◆ **Records provided**:
· · ·

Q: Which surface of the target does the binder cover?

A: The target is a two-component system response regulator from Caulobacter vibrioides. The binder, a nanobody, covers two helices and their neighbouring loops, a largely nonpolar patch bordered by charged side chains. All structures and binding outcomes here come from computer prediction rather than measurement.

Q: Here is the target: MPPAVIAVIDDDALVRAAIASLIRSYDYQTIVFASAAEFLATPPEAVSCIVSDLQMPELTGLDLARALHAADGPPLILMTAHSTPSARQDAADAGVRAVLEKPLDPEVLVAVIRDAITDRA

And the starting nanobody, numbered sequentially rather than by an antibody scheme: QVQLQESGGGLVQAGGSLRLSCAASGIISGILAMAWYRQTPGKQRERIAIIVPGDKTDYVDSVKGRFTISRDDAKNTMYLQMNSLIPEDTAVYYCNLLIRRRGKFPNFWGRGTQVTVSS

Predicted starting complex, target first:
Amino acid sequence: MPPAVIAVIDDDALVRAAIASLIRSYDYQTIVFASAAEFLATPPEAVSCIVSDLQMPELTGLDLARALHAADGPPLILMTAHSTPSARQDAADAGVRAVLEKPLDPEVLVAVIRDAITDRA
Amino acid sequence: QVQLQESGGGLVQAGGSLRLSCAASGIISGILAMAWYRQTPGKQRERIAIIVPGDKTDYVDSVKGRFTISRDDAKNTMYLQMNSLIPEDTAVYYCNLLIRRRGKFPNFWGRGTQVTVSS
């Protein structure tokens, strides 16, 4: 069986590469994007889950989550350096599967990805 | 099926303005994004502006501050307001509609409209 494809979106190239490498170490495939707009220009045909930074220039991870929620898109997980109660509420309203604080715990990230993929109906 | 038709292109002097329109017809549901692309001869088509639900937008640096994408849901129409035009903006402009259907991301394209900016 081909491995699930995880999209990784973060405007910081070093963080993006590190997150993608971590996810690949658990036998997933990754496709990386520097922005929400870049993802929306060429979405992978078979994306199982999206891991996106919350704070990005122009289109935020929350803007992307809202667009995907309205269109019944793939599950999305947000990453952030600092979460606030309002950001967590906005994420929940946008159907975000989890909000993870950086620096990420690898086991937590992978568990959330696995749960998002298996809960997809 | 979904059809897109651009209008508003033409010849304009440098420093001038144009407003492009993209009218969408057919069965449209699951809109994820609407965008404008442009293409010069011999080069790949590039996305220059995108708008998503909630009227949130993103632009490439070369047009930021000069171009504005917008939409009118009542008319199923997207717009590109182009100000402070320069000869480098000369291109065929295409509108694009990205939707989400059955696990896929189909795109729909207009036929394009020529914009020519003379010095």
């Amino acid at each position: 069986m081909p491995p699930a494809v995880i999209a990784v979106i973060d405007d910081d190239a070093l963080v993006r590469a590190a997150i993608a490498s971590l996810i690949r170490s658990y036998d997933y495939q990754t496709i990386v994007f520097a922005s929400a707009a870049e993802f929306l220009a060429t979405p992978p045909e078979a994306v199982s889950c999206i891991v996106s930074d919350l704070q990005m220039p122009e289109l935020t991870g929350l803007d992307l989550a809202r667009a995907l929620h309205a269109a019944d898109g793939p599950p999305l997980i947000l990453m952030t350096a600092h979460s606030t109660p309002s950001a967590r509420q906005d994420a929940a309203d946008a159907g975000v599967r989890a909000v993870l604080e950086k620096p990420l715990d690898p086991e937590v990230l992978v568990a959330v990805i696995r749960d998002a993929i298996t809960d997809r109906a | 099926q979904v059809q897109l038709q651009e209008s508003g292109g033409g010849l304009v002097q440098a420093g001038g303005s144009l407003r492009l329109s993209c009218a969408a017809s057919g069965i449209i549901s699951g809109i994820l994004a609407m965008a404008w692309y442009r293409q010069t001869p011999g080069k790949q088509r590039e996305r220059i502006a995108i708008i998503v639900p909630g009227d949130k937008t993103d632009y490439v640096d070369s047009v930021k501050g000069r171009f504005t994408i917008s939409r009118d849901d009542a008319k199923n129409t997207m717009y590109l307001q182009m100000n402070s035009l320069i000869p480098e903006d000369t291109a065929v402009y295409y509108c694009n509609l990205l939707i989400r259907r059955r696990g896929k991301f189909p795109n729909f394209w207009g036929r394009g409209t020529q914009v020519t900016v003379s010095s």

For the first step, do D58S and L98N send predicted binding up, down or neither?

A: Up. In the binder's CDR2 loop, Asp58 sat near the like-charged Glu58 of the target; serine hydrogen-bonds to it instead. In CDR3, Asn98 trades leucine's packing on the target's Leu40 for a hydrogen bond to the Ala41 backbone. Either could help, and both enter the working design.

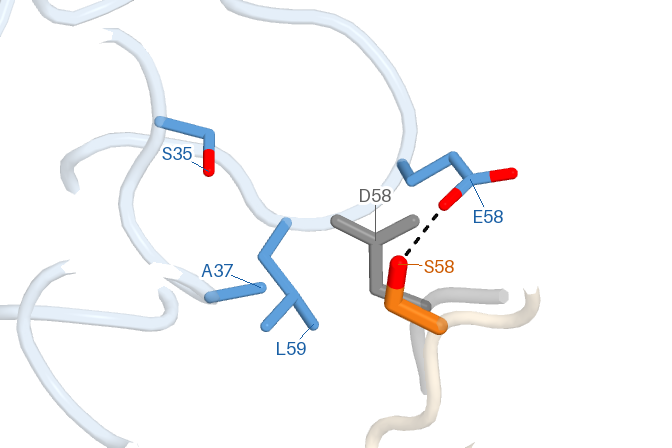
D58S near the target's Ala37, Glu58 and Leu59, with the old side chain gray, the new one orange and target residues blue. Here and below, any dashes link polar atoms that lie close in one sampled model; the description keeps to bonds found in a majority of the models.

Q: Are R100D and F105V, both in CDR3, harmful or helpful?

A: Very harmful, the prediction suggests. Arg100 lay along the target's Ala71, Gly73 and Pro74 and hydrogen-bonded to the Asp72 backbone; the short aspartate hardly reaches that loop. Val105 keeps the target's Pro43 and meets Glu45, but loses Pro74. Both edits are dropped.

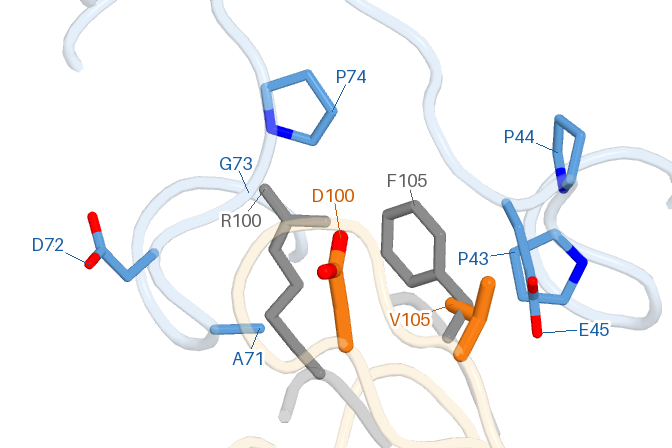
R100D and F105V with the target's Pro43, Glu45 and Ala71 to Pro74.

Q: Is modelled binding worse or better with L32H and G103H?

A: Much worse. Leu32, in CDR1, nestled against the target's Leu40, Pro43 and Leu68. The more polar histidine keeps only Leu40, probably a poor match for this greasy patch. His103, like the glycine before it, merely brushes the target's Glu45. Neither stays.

· · ·

◆ **How to complete this task**: As listed above, the lines from the line with "And the starting" to the line with "Predicted starting complex, target" are to be echoed exactly, with both ends included and nothing added.

◆ **Expected answer**:
And the starting nanobody, numbered sequentially rather than by an antibody scheme: QVQLQESGGGLVQAGGSLRLSCAASGIISGILAMAWYRQTPGKQRERIAIIVPGDKTDYVDSVKGRFTISRDDAKNTMYLQMNSLIPEDTAVYYCNLLIRRRGKFPNFWGRGTQVTVSS

Predicted starting complex, target first:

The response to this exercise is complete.